Yvette Borg-Gilles Martinez

Juillet 1951, à midi, sur le cours Sadi Carnot à Guelma

FAIRE LE COURS,

              Expression qui signifie déambuler nonchalamment, se promener avec des copains ou des amis, le soir après le travail et la grande chaleur du jour, sur la principale artère d'un du centre-ville. Cette habitude provenait de coutumes espagnoles, le" paseo " (promenade) sur les " ramblas " (cours piétonnier), des jeunes gens après la journée de travail ou d'école. Ils se retrouvaient ainsi entre camarades de quartier, voisins ou amis, par petits groupes de trois ou quatre en ligne, et ils arpentaient un cours ou une avenue du haut jusqu'au bas pendant au moins deux bonnes heures dans la semaine, et une heure environ après la messe le dimanche matin en se racontant les potins du jour, le dernier film de la semaine vu chez Arella Frères, ou en dissertant des contraintes de travail, des études, des derniers sangliers tués avec une seule cartouche et qui pesaient un peu plus lourds à chaque montée ou descente, du barbeau péché dans la Seybouse qui mesurait plus d'un mètre et pesait le triple à chaque narration. Cette coutume se retrouve encore de nos jours dans les villes d'Espagne ou d'Italie.

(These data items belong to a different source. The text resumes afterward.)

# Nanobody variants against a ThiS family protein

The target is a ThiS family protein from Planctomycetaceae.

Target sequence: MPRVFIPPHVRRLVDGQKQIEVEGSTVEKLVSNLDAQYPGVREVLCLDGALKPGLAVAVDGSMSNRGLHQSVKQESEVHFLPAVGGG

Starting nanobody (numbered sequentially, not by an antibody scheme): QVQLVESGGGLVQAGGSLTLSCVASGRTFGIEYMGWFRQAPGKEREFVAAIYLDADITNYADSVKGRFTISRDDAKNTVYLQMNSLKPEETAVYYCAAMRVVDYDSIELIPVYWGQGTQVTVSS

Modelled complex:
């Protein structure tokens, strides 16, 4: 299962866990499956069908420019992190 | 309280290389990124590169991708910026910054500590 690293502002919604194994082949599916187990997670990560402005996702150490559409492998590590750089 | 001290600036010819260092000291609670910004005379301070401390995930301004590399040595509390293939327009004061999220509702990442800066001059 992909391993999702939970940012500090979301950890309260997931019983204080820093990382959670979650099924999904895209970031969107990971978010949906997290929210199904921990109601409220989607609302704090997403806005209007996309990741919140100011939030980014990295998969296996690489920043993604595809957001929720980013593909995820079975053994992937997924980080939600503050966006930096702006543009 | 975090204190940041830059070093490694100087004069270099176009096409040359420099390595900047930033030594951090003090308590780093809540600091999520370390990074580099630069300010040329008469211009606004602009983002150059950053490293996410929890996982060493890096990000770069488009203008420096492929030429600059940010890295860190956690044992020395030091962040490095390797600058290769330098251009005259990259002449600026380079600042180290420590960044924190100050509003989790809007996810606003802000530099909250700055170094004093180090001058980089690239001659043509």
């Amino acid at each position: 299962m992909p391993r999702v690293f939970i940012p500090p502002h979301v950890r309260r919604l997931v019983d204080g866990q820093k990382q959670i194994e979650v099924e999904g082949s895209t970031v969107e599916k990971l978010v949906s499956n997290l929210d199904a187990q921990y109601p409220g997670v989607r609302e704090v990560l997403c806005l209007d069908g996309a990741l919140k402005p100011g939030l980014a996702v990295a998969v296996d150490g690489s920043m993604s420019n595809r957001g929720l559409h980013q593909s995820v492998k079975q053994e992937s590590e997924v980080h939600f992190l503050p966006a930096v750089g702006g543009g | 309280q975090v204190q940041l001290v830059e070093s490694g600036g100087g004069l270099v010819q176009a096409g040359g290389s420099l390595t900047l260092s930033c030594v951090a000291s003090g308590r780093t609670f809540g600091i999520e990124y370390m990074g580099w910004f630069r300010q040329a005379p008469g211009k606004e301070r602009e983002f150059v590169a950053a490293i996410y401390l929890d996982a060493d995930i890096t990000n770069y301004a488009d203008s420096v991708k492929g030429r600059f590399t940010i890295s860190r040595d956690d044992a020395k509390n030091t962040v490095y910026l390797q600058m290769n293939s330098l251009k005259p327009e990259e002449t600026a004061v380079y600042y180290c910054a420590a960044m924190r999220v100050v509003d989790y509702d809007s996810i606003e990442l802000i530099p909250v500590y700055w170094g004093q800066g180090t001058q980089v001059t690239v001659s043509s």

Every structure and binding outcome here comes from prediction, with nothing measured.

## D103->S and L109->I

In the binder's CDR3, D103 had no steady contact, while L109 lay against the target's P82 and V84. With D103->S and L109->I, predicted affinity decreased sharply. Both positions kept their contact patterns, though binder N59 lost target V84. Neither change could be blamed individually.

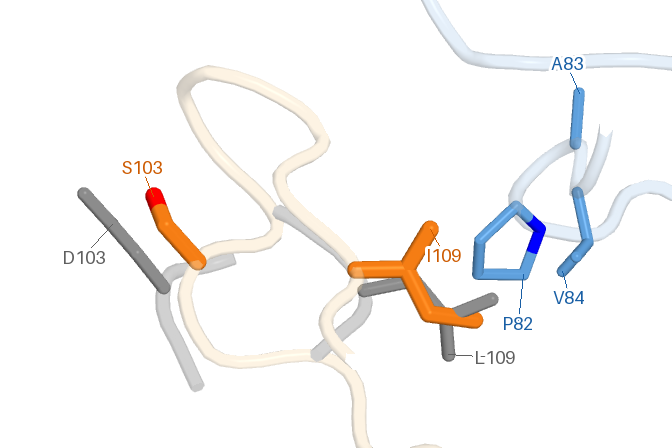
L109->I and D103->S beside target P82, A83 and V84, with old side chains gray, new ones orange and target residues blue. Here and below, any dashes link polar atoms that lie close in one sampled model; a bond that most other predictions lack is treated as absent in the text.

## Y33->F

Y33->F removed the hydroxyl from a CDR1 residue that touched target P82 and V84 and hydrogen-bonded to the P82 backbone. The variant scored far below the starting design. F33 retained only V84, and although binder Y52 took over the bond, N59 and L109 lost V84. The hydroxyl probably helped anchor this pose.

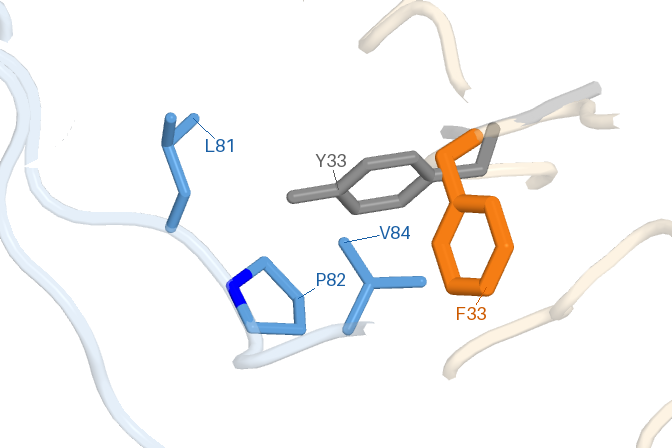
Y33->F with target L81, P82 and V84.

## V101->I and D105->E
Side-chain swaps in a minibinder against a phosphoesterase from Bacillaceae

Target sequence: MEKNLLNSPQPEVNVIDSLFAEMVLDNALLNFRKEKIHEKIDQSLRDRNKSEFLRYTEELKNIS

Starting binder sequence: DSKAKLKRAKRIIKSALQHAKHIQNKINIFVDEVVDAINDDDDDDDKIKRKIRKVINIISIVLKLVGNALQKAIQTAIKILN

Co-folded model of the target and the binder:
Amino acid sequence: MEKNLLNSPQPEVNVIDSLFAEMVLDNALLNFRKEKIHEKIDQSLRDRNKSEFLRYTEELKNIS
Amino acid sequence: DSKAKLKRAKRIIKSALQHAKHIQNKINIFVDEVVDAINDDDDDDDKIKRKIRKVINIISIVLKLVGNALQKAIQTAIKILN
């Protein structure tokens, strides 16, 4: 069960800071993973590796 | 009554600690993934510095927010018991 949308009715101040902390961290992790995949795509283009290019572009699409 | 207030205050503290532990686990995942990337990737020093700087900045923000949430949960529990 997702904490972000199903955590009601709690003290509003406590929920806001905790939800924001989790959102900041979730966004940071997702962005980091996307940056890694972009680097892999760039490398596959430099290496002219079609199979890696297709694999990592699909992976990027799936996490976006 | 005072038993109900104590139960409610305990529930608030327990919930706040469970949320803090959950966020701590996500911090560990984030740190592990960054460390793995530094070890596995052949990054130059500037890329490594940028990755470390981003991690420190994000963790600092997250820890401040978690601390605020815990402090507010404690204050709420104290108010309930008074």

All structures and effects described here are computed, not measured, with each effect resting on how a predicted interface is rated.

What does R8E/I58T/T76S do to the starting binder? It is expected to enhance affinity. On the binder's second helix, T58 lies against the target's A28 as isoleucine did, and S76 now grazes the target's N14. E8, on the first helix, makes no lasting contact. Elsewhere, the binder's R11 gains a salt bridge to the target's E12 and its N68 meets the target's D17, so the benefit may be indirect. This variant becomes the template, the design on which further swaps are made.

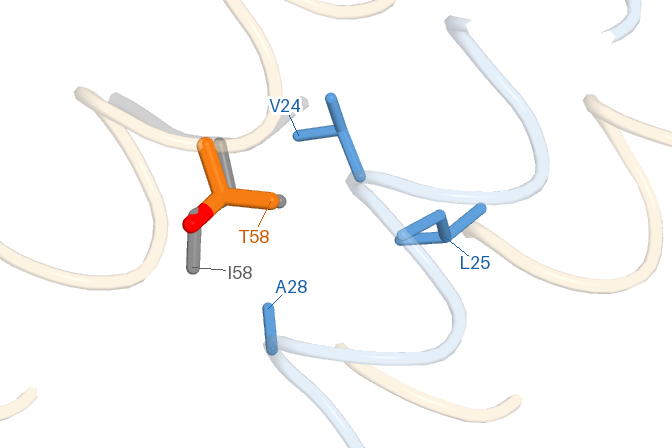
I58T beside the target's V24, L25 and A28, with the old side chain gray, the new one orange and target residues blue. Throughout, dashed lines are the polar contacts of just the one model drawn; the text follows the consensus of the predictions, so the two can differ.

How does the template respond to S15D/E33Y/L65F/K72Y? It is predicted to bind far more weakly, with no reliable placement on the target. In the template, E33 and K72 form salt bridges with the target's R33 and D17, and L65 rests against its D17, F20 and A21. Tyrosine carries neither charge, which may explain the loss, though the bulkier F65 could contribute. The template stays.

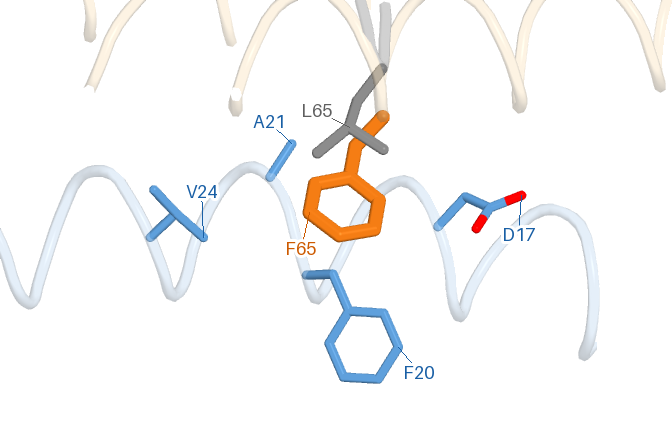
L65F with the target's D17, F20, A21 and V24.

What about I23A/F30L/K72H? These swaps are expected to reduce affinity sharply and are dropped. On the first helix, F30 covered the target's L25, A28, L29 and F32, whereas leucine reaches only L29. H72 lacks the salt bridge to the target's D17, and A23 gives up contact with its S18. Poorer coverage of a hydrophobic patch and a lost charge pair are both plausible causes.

              Pour le Pato (le métropolitain) il était très curieux de découvrir, dès la tombée du soir, ces foules de jeunes -et de moins jeunes -envahissant la principale artère de Guelma : la rue Sadi Carnot et défilant, comme pour une manifestation syndicale sans banderoles, par rangs entiers parlant fort et gesticulant pour appuyer les dires. Chacun de ces rangs se composait de deux ou trois groupes d'adolescents, quelquefois d'adultes, réunis par affinités. Il y avait le sens montant et le sens descendant, de chez Boutin à chez Walter ainsi que le demi-tour obligatoire avec changement de sens, à chacune des extrémités du" boulevard " qui se descendait sur la droite.

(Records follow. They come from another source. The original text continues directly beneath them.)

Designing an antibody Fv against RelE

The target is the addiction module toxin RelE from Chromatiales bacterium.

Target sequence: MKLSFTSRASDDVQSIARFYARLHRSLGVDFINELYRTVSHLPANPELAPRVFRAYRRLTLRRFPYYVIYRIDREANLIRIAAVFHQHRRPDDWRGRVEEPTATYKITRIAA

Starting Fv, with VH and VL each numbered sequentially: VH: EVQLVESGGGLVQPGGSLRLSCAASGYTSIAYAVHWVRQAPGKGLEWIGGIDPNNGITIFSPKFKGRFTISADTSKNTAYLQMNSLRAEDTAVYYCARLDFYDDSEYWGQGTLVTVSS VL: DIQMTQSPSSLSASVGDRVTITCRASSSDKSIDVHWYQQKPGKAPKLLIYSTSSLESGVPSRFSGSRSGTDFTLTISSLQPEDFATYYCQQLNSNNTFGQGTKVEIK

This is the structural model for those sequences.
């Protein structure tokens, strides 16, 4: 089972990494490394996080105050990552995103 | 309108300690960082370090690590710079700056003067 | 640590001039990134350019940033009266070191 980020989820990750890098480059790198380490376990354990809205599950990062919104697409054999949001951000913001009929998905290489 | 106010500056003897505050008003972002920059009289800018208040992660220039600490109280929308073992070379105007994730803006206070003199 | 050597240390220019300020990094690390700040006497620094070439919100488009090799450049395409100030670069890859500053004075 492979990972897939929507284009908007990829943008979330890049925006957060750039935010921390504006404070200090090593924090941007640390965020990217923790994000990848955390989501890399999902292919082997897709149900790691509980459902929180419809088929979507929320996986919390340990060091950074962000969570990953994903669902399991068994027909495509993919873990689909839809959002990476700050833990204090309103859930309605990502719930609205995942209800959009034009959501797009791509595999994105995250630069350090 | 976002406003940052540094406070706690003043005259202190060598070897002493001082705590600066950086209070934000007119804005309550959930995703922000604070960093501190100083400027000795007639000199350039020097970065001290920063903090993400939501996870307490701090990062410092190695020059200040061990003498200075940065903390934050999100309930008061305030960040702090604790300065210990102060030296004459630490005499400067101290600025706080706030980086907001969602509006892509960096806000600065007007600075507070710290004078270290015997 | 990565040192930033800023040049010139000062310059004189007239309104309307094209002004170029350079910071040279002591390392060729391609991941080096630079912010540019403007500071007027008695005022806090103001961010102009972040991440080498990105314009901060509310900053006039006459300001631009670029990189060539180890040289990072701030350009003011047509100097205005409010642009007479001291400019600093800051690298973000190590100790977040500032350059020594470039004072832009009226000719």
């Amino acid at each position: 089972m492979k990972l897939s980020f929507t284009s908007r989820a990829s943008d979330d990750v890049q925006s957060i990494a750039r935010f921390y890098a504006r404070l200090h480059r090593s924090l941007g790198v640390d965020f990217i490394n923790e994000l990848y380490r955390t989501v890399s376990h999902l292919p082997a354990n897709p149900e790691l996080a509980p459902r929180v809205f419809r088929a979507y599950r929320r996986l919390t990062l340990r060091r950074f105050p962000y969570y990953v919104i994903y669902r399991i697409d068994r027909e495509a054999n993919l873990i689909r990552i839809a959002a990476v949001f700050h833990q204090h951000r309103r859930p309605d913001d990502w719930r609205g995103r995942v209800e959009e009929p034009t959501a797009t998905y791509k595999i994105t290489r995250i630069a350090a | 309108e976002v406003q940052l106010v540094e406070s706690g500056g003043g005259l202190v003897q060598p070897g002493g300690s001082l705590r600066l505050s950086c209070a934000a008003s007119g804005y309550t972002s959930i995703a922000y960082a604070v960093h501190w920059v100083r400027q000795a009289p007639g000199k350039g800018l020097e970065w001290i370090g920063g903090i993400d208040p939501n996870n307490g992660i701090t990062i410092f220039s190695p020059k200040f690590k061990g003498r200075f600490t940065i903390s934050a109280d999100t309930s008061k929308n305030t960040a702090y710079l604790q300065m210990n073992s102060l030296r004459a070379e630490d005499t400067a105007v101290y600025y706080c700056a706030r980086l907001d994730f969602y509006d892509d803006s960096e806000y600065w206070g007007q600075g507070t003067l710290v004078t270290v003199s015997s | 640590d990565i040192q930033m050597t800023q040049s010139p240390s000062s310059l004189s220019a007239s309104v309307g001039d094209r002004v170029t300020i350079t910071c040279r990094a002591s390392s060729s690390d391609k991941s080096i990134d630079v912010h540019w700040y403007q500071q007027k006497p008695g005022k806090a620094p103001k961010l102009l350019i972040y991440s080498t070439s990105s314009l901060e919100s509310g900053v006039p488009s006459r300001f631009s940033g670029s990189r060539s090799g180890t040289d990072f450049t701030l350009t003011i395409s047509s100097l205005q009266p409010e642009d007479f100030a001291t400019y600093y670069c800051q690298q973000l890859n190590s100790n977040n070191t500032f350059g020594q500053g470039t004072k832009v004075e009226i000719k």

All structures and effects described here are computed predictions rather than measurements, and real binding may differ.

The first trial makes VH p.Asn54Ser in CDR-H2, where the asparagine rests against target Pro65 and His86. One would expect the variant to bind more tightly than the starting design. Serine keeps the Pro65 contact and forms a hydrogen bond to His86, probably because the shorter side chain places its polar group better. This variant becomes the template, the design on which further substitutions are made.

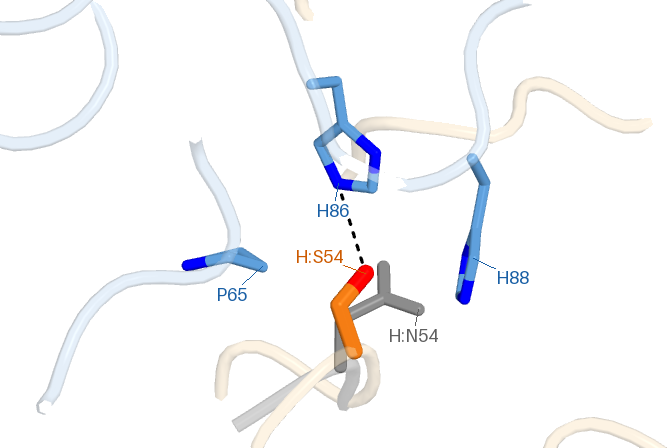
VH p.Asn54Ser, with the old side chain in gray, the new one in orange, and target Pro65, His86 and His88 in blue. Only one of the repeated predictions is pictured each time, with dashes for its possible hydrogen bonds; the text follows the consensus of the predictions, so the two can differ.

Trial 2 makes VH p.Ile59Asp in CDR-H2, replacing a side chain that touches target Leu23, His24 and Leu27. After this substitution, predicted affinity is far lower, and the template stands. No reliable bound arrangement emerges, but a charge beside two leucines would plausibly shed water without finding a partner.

              Les filles allaient entre elles, se tenant par le bras, du moins pour celles qui ne 'fréquentaient' pas. Les garçons bien gominés discutaient avec beaucoup de gestes pour attirer l'attention. Des couples aussi se promenaient en se tenant par la main ou par le bras c'était ceux qui étaient presque fiancés et avaient l'autorisation des parents (sous l'œil bienveillant et attentif du grand frère). Au hasard des croisements, ce petit monde se prodiguait clins d'œil et petits saluts de la main. C'était aussi l'occasion de sourire à une fille, avec l'espoir de la charrier et d'entamer un béguin. Mais cela pouvait entraîner une belle castagne car le Guelmois a toujours été possessif et" méditerranéen" en matière de femmes et un regard mal interprété pouvait tout déclencher. Cela faisait partie du jeu.

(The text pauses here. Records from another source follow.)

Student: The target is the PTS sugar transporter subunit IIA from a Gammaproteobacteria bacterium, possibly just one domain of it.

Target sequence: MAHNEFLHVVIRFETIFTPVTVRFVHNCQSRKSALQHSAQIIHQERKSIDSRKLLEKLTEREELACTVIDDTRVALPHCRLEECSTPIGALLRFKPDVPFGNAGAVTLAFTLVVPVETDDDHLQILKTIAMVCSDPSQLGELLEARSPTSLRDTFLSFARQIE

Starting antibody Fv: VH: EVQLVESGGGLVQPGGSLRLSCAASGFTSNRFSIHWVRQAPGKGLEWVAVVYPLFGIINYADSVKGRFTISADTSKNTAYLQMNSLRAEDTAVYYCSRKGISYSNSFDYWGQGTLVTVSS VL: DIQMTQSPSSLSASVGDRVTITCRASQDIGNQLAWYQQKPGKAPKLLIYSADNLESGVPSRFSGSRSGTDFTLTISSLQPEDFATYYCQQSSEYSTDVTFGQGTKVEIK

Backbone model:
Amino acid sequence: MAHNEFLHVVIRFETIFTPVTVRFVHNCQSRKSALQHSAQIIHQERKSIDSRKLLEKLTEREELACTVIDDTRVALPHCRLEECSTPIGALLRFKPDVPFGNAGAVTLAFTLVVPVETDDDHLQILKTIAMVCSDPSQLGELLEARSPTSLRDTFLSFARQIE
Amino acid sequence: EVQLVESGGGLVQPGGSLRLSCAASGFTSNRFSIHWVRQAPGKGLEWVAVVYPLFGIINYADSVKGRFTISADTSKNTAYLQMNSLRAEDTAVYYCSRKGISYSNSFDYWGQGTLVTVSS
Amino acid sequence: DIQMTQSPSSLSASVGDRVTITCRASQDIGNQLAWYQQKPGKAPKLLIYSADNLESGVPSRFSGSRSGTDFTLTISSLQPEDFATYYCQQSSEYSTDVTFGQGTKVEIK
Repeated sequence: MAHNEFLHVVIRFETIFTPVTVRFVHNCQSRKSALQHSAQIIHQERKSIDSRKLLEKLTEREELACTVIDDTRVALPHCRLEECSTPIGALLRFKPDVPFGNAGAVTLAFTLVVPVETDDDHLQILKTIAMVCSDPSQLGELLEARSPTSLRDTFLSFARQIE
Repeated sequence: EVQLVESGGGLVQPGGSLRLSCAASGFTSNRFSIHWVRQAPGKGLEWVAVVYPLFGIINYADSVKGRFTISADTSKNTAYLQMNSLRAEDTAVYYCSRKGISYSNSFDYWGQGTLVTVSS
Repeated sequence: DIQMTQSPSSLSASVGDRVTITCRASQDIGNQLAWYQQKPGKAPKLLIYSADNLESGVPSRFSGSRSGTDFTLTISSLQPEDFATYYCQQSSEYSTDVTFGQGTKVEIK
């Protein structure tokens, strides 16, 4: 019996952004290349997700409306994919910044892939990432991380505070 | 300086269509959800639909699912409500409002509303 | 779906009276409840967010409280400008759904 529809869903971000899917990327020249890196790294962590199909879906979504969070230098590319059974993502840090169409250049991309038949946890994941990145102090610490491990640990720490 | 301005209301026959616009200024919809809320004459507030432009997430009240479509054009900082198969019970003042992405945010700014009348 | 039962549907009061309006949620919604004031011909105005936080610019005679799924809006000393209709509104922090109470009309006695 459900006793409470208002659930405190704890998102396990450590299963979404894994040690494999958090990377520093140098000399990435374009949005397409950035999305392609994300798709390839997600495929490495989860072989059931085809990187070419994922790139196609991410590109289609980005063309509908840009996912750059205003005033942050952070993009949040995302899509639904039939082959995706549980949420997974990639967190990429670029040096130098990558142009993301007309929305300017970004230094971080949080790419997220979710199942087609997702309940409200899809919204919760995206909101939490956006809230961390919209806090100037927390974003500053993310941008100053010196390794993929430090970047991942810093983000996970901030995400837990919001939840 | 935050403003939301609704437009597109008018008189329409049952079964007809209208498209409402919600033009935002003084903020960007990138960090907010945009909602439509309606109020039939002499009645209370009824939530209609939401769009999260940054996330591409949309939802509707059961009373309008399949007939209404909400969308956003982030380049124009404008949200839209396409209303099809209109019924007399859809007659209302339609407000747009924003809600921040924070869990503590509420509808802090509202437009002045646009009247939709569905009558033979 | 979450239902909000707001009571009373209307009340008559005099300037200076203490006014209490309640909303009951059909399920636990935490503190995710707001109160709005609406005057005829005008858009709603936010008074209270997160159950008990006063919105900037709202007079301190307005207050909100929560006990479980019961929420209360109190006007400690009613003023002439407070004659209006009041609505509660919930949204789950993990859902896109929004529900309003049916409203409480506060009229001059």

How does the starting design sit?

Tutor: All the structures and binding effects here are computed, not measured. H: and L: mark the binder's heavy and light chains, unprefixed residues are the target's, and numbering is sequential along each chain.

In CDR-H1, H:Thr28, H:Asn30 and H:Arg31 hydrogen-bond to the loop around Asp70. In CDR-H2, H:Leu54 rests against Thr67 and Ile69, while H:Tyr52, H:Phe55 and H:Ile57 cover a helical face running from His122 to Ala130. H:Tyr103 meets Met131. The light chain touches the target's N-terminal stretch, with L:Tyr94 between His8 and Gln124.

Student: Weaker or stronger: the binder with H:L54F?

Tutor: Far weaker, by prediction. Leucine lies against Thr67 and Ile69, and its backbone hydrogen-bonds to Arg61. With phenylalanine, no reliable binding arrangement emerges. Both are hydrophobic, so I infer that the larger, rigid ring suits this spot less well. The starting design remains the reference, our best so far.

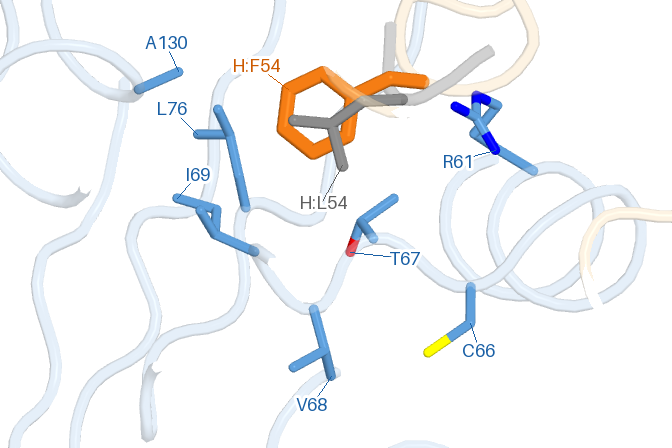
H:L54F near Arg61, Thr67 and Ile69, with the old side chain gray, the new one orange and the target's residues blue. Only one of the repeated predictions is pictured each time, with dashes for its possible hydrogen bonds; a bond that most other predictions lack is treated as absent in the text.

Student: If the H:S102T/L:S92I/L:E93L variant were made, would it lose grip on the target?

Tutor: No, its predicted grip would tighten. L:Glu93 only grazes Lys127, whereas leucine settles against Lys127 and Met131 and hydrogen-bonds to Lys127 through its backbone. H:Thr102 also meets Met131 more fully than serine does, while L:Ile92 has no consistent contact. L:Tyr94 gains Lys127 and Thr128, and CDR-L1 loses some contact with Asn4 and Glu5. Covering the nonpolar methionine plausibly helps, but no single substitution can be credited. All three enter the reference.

              L'enfer, c'était pour les calèches, car quand il y avait trop de monde les jours de fêtes ou de courses de chevaux la foule débordait sur la route. Le cocher devait diriger son attelage en s'aidant de son klaxon à dépression (à poire), en faisant claquer son fouet et en criant haut et fort " En ten ci…eux ". Il n'y a jamais eu d'accident à déplorer. En été par forte canicule l'arroseuse municipale 'rafraîchissait', les rues et une nuée de gosses coupait les jets d'eau qui sitôt au sol brûlant se transformaient en vapeur, souvenez-vous de cette chaude odeur d'été, elle fait partie des senteurs d'Algérie.
              Le cours de Guelma ! rue Sadi Carnot, nous l'appelions le cours Bonnet à cause de la pâtisserie du même nom. En 1989 les Guelmis disaient toujours la pâtisserie Bonnet. La place saint Augustin servait aussi de promenade mais c'était surtout pour les notables, notaires, avocats etc . Eux aussi tournaient en rond autour du kiosque et pour s'amuser des bandes de gosses à chaque fois qu'ils les croisaient, les saluaient bien bas attendant un retour au salut que ces grandes personnes bien élevées ne manquaient pas de rendre en soulevant immanquablement leur couvre chef et cela pouvait durer pendant des heures.
C'était un bonheur simple et peut-on l'oublier !!!!!!.